> _Excerpted records_:
------------------------------------------------
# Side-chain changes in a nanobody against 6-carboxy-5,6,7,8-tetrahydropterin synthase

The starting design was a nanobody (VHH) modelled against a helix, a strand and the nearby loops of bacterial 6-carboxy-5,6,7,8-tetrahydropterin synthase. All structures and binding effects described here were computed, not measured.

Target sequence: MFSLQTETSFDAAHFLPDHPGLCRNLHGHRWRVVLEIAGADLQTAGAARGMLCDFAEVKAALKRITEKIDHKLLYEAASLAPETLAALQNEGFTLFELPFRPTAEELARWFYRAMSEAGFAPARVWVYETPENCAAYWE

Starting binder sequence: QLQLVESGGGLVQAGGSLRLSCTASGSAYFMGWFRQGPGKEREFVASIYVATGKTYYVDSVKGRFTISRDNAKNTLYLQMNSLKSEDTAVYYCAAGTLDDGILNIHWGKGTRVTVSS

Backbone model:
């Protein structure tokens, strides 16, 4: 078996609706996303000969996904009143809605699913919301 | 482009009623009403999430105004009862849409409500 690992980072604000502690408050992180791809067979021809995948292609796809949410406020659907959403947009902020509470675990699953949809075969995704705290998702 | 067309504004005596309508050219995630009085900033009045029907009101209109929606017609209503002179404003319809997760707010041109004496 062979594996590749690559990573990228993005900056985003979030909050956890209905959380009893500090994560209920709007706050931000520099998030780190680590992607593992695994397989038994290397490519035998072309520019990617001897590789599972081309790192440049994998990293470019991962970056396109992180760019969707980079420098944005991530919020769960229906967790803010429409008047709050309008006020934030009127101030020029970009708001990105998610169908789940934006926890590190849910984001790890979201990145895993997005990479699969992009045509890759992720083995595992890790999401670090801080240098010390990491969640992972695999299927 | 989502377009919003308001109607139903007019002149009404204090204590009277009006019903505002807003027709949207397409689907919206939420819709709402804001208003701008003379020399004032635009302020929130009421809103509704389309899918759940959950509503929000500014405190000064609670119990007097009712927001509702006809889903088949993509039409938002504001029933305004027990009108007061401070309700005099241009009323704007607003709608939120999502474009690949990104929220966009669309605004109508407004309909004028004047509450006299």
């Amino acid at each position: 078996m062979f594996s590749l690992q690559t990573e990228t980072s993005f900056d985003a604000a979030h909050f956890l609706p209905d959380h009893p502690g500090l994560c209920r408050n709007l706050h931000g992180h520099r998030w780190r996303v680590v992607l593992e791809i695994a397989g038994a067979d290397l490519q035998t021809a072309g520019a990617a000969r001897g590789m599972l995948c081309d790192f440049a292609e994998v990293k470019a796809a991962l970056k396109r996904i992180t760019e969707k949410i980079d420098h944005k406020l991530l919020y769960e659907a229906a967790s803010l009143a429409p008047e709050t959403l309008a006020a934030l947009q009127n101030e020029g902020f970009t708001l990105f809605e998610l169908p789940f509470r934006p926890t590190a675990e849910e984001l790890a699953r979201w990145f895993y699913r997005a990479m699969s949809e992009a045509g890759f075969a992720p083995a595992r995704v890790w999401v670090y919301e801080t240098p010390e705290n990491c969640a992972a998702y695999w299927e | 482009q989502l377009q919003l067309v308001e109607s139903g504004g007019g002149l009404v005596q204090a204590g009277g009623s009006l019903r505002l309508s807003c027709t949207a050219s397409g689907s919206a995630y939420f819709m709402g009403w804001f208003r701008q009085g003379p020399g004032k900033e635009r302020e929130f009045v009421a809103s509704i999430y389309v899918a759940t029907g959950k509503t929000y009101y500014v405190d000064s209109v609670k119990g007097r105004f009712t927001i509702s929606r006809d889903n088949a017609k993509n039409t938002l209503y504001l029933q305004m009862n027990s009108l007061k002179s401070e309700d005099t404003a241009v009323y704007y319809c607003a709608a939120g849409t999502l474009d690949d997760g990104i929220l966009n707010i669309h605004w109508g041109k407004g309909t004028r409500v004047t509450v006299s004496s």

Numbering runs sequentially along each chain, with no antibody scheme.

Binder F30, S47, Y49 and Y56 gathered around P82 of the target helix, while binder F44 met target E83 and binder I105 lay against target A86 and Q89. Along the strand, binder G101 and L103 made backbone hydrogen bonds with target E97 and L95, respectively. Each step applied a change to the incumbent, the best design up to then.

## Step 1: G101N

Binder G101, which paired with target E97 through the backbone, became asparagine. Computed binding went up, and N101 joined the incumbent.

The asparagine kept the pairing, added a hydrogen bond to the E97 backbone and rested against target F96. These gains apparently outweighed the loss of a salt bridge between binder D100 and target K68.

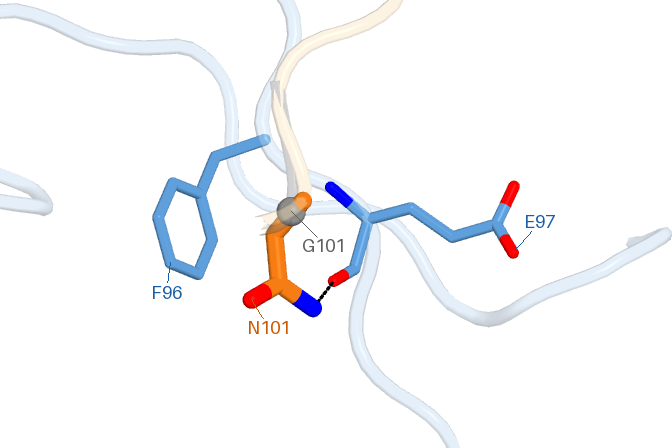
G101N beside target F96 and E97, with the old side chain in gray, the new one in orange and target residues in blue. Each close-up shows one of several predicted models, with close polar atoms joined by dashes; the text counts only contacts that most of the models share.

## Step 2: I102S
------------------------------------------------
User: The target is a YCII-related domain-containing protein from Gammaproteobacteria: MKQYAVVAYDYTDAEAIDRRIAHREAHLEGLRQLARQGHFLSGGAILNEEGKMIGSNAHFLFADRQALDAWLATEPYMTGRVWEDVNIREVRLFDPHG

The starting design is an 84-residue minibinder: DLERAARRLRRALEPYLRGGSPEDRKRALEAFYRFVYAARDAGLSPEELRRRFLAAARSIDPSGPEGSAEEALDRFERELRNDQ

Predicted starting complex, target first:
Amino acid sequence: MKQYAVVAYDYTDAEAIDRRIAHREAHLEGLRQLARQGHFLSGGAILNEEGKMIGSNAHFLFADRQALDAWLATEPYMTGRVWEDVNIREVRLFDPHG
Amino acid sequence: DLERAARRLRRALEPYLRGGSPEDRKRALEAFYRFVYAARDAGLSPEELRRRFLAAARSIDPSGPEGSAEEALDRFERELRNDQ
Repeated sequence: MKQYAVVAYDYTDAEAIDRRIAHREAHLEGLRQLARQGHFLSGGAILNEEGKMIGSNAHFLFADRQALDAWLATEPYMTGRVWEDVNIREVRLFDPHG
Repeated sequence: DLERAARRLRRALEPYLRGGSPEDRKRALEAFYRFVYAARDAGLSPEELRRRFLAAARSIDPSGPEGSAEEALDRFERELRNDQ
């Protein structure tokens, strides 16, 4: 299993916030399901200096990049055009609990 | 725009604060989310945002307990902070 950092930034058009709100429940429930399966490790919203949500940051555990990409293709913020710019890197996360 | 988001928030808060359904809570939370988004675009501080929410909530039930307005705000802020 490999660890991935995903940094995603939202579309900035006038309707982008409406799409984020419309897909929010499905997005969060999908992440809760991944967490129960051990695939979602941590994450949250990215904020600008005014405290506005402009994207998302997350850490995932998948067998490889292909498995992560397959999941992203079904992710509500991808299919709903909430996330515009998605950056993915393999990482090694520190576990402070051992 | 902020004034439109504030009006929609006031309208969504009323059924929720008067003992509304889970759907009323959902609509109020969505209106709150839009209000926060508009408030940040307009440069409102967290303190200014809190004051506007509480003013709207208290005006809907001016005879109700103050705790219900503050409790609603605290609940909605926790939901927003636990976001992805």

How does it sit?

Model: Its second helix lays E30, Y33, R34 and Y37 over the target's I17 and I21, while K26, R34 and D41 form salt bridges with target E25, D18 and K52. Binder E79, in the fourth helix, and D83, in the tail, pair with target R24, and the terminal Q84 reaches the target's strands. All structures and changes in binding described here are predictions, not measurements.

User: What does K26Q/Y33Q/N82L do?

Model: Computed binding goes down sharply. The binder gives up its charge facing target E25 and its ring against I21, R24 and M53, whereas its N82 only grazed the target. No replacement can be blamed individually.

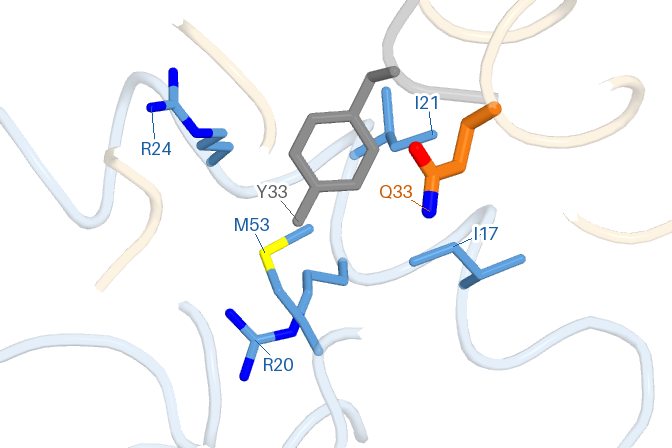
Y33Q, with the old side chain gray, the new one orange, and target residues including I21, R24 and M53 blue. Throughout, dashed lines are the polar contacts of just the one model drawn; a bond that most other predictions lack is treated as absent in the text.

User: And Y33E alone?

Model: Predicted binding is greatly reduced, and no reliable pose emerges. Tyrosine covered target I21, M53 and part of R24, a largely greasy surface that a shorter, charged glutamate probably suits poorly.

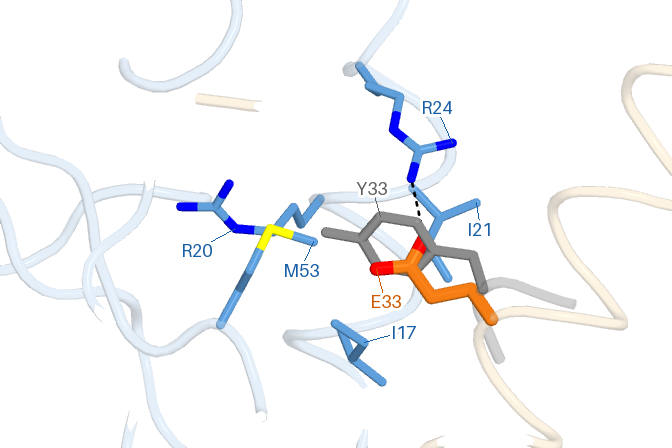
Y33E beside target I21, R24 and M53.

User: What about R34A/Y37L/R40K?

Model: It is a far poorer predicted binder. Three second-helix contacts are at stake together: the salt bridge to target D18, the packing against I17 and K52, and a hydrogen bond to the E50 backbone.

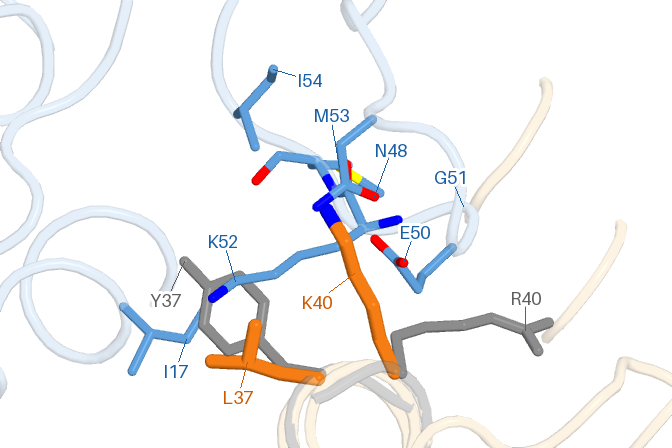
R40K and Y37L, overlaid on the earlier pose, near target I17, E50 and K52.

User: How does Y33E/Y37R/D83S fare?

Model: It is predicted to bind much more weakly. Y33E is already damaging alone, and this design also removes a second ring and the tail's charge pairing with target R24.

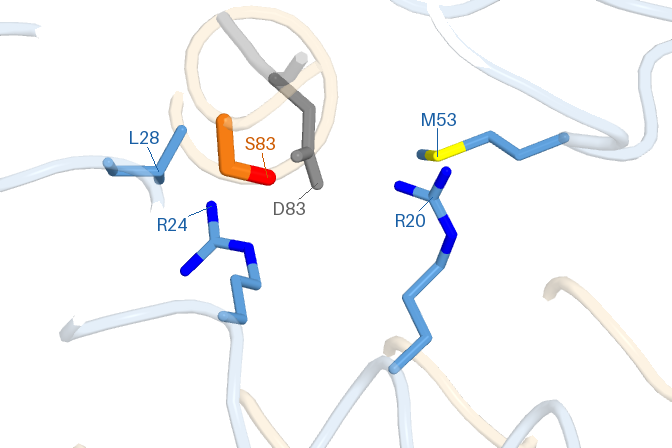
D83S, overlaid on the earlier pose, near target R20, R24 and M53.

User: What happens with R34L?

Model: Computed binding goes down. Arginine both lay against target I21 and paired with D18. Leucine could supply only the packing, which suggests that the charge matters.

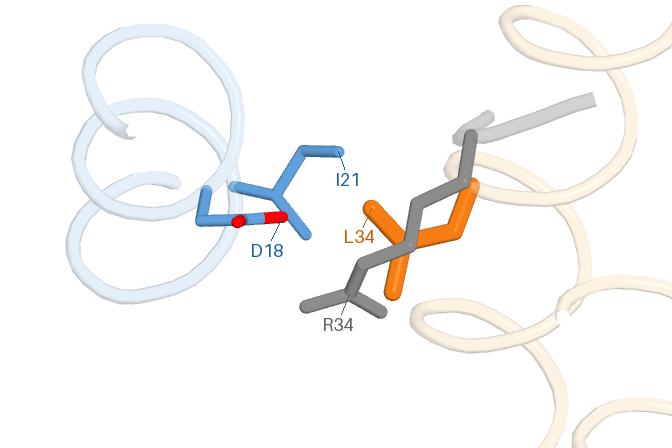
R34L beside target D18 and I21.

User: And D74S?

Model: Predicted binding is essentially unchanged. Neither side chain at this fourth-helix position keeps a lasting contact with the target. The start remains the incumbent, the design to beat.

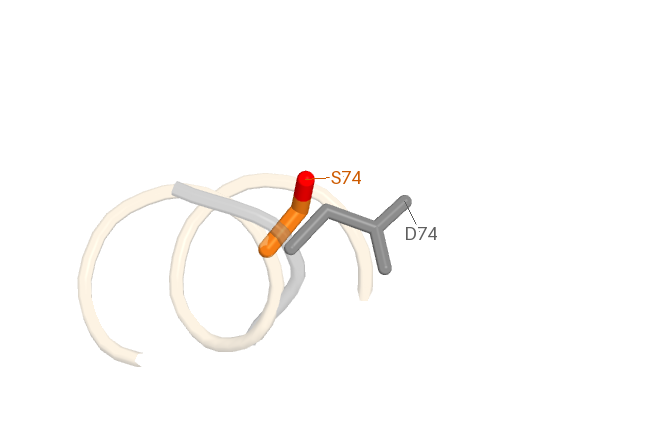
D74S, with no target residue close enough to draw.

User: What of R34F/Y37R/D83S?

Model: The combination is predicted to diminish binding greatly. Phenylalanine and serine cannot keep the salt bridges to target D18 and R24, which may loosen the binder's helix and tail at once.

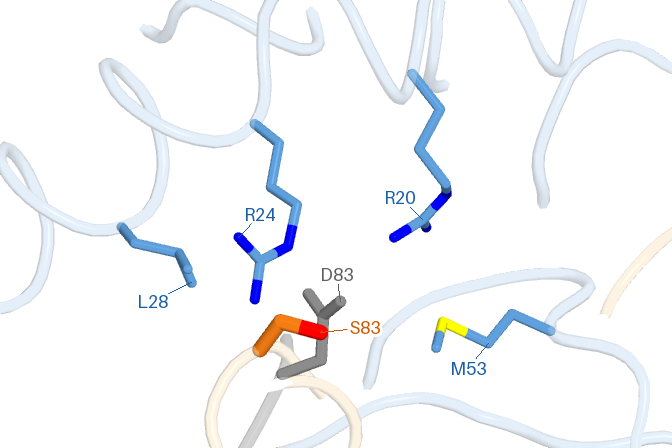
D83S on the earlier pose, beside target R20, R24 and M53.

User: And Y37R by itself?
------------------------------------------------
> _What to do_:
Your answer should hold every line of the entries that contains the string "polar".

> _Exercise answer_:
G101N beside target F96 and E97, with the old side chain in gray, the new one in orange and target residues in blue. Each close-up shows one of several predicted models, with close polar atoms joined by dashes; the text counts only contacts that most of the models share.
Y33Q, with the old side chain gray, the new one orange, and target residues including I21, R24 and M53 blue. Throughout, dashed lines are the polar contacts of just the one model drawn; a bond that most other predictions lack is treated as absent in the text.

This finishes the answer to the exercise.